Hongi was not exclusively a man of war. At home he was a mild, gentle and courteous man. He supervised the planting and harvesting of crops; he worked alongside his people with their fishing nets. He had two or more wives; he treated his blind senior wife, Turikatuku, with kindness, and was said to take her advice on strategic as well as on everyday matters. Her sister, Tangiwhare, was another of his wives. He was a loving father to his children, five of whom survived him. The death of his eldest son, Hare Hongi, in 1825 left him depressed and disturbed. Although missionary witnesses were horrified by the killing of captives when the expeditions returned to the Bay of Islands, Hongi was performing a traditional action, to sustain the mana of those who had been lost on his own side.
Hongi's ambition to redress the balance between his people and Ngati Whatua was partly fulfilled in 1825 when Nga Puhi, despite the loss of their canoes, set on fire by the enemy, won decisively at the battle known as Te Ika-a-ranga-nui, at the junction of the Kaiwaka River and the Waimake Stream. Some accounts say that 1,000 Ngati Whatua died for the loss of only 70 Nga Puhi. But Hongi himself said that only 100 of the enemy were killed. And among Nga Puhi dead was his own son. To avenge his death Hongi led further expeditions against Ngati Whatua remnants scattered deep in Waikato. His own people began to complain that he would never be satisfied.
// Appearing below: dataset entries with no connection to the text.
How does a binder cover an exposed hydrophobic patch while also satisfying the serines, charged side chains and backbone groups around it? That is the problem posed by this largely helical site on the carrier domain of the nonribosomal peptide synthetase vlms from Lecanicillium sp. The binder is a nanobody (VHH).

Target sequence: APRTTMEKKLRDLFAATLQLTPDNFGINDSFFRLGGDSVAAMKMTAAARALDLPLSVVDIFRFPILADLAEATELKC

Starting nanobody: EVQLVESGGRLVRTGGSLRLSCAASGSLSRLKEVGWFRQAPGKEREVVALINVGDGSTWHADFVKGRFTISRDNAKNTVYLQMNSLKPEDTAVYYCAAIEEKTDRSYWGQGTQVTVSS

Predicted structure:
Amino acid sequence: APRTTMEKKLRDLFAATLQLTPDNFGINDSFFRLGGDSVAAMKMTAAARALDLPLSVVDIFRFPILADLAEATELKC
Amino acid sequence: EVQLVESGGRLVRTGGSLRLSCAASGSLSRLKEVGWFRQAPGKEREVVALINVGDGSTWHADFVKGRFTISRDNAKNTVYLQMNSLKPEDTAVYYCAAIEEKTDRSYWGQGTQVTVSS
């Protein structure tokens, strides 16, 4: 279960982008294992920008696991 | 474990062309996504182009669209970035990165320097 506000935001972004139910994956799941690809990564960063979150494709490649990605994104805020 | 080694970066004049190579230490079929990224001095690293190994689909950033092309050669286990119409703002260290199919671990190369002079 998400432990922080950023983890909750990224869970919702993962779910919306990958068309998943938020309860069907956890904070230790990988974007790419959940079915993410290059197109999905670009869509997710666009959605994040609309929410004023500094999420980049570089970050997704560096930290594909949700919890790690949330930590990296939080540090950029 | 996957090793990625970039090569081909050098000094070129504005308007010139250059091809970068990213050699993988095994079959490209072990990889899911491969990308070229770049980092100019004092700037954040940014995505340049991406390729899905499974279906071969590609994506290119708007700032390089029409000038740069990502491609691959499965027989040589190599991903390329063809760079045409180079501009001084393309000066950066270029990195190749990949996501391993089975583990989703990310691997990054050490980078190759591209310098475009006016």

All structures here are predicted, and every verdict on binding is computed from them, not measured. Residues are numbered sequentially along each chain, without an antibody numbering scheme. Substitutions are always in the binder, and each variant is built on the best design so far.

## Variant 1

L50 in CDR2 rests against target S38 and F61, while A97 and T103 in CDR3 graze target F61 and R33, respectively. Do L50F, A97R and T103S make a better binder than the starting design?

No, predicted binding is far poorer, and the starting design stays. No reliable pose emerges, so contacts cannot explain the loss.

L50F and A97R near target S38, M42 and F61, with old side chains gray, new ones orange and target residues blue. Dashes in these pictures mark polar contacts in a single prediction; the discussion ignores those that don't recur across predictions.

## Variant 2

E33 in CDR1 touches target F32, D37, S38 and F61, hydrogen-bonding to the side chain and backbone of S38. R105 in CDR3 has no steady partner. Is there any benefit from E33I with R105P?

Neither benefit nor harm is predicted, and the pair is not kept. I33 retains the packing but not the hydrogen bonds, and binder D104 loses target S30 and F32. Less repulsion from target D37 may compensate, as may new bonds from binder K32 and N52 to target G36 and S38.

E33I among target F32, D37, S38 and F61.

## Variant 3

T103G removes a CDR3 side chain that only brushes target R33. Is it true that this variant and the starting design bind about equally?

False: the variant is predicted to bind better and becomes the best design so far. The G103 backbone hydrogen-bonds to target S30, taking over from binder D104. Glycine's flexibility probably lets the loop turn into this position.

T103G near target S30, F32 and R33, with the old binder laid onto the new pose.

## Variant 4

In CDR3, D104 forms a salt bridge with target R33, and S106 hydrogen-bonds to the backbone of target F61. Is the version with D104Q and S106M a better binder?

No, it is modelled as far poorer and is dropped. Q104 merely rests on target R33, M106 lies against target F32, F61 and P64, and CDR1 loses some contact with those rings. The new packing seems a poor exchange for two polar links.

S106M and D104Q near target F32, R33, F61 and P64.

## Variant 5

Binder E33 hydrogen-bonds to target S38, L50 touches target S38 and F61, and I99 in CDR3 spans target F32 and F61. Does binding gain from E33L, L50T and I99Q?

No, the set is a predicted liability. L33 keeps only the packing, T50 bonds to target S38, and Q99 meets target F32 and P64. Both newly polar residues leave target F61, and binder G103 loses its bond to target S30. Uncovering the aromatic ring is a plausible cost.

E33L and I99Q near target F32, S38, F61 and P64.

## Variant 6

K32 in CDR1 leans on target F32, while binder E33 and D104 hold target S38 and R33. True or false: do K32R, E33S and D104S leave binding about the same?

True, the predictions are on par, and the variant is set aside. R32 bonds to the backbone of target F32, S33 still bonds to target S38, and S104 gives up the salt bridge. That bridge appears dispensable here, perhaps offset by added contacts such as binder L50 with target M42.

From that time on his life was a troubled one. He was laid low with a growth on his knee; one of his wives committed adultery with his son-in-law; he was still grieving for his son. As one misfortune followed another some of his own people came to believe he was the victim of witchcraft. The missionaries thought he was very unsettled and 'always seeking for some new object'.
He decided to move from Waimate to Whangaroa in 1826, asserting the rights of his father's people. He had, in any case, a number of reasons for taking action against the people there, Ngati Uru and Ngati Pou. They had plundered the brig Mercury, and constantly harassed the Wesleyan mission at Whangaroa with threats and pilfering. Hongi valued the presence of Europeans; to protect them he decided to punish the Whangaroa people.
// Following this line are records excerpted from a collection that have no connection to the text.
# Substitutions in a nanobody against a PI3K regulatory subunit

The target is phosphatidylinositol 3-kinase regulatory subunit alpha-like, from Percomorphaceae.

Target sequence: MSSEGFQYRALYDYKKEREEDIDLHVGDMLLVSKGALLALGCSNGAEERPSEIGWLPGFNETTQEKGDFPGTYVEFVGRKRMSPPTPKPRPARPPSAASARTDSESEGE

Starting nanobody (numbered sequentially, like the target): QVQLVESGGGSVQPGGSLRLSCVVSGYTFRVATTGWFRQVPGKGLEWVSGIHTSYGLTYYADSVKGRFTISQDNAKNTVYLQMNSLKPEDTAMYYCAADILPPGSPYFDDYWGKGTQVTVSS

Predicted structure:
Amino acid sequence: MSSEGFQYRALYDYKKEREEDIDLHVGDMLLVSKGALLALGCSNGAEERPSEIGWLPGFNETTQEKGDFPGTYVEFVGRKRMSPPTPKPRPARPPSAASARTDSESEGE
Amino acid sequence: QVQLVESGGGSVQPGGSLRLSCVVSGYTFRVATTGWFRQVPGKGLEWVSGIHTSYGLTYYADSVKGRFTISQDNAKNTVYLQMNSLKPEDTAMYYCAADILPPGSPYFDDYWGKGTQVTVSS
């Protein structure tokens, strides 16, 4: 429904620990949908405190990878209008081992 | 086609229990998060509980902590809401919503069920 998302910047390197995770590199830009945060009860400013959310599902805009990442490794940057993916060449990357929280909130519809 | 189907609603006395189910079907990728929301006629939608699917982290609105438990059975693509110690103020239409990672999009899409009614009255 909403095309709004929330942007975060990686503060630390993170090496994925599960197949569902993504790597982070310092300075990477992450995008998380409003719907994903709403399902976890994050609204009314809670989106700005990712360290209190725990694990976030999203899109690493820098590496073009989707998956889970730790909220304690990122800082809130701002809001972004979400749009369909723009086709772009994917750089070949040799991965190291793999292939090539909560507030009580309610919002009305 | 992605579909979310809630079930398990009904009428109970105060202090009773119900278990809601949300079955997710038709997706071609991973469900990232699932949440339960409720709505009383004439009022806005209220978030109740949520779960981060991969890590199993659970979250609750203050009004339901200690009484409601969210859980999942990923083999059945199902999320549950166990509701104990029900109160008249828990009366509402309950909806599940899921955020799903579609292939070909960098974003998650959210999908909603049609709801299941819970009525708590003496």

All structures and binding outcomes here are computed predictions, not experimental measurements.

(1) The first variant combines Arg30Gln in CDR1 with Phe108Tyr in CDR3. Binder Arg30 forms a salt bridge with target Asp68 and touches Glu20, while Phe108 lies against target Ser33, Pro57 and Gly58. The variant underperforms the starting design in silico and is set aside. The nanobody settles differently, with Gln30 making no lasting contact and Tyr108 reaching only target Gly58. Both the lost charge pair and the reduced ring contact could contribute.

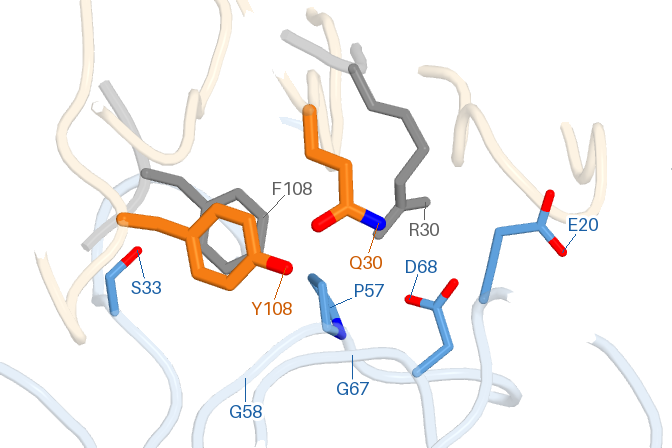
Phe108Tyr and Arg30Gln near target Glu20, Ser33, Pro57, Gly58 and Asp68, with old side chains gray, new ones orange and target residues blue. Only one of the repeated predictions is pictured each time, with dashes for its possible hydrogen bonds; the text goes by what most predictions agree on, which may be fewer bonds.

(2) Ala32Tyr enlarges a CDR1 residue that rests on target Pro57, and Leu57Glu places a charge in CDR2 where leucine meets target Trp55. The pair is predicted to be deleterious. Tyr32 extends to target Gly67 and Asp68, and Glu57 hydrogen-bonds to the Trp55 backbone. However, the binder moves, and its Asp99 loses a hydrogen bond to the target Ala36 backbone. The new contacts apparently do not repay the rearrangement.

In 1827 his war expedition reached Whangaroa. Some local inhabitants fled immediately; others were driven off. As they left, Ngati Uru sacked the Wesleyan mission. But Hongi himself was the chief casualty; a ball from a musket, the weapon he had helped to introduce, passed through his chest. To make matters worse, Turikatuku, his wife, died a few days after he was wounded.
The last year of his life was even more troubled. There were frequent struggles between those of his people who had stayed at Waimate and those who had gone to Whangaroa. He was still feared by people who expected him to attack them; but some of his own people called him 'an old woman' and said that they cared nothing for him.
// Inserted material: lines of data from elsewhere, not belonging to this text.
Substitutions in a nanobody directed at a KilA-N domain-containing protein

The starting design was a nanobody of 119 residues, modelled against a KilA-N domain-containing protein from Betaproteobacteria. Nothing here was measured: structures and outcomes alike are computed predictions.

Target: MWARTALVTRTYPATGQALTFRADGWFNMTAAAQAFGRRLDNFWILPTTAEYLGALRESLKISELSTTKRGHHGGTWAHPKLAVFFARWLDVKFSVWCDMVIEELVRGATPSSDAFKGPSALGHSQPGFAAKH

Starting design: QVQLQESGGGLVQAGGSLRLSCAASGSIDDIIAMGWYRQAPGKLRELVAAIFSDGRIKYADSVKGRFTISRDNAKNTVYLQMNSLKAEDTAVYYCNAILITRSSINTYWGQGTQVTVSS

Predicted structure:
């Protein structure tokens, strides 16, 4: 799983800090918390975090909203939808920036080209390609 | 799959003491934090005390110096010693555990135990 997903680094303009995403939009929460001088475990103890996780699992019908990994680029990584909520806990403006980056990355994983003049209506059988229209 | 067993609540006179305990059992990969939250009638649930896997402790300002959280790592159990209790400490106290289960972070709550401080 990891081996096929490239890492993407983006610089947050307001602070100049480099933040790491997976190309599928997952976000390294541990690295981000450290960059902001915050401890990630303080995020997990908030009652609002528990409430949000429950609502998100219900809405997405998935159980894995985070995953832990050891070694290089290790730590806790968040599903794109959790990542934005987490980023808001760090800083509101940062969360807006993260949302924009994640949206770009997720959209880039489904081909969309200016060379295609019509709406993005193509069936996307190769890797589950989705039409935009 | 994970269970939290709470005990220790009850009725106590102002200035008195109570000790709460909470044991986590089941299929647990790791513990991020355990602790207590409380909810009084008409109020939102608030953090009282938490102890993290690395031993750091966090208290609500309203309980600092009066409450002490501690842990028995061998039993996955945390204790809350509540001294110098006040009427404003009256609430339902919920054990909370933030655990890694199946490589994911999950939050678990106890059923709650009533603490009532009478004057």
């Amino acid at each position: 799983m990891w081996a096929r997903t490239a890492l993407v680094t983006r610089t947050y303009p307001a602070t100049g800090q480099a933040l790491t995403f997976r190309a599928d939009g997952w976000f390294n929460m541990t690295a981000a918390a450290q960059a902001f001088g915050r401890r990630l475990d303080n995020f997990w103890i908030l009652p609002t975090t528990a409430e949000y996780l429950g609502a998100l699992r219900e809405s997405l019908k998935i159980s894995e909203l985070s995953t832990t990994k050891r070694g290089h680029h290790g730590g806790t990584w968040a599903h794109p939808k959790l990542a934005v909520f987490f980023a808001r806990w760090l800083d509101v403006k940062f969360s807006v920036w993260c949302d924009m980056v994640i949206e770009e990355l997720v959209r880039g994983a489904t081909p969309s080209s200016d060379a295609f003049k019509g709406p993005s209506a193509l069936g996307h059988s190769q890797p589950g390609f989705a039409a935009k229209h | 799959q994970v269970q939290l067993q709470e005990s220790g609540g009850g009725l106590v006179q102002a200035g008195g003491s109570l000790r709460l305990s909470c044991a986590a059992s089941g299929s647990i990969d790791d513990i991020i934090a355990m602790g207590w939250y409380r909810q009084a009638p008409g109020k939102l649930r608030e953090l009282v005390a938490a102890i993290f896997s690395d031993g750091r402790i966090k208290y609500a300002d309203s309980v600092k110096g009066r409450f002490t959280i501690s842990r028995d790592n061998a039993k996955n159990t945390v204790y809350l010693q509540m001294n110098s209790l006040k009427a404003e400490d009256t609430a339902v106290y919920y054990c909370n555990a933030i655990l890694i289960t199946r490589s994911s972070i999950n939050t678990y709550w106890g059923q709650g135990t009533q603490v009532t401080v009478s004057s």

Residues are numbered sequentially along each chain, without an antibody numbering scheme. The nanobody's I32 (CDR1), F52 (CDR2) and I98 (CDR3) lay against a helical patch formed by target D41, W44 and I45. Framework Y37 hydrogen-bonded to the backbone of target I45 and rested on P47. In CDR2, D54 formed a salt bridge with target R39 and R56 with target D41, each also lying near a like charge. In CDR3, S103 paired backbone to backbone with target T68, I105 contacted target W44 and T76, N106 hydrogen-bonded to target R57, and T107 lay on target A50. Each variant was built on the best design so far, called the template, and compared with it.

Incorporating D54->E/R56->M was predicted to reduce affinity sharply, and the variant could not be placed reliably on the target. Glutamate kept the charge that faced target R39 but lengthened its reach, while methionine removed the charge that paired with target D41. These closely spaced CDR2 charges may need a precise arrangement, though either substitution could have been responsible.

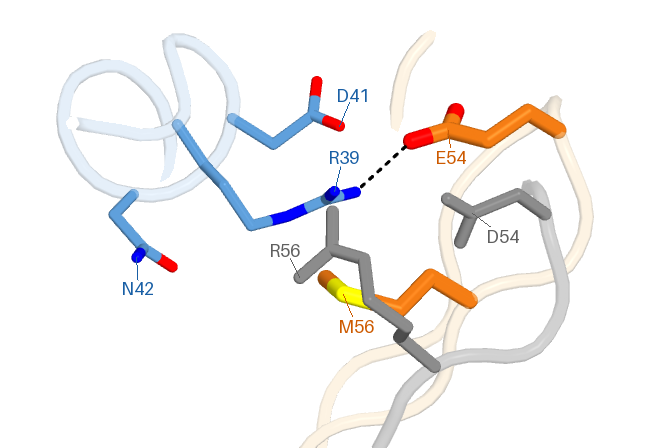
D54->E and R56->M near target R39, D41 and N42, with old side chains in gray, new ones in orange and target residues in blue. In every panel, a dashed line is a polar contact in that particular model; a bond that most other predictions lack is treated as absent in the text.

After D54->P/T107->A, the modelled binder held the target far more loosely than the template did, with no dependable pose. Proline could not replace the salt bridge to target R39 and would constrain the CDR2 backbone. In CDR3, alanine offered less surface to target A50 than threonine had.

He still planned for the future. He tried to tempt the missionaries James Kemp and George Clarke to come to Whangaroa, believing that their presence would attract shipping. He planned a Waikato expedition to avenge the death of Pomare I in 1826. He schemed to capture the anchorage at Kororareka (Russell), popular with the visiting ships. He died from his bullet wound on 3 March 1828, at Whangaroa. The missionaries at Waimate and Kerikeri thought the fact that he had died at Whangaroa would spare them from a plundering expedition. His successors, however, concealed his death for fear of such an expedition, until Patuone reassured them. Then, this fear removed, his people paid him honour for some days before burying him. The final resting place of his bones was a carefully guarded secret.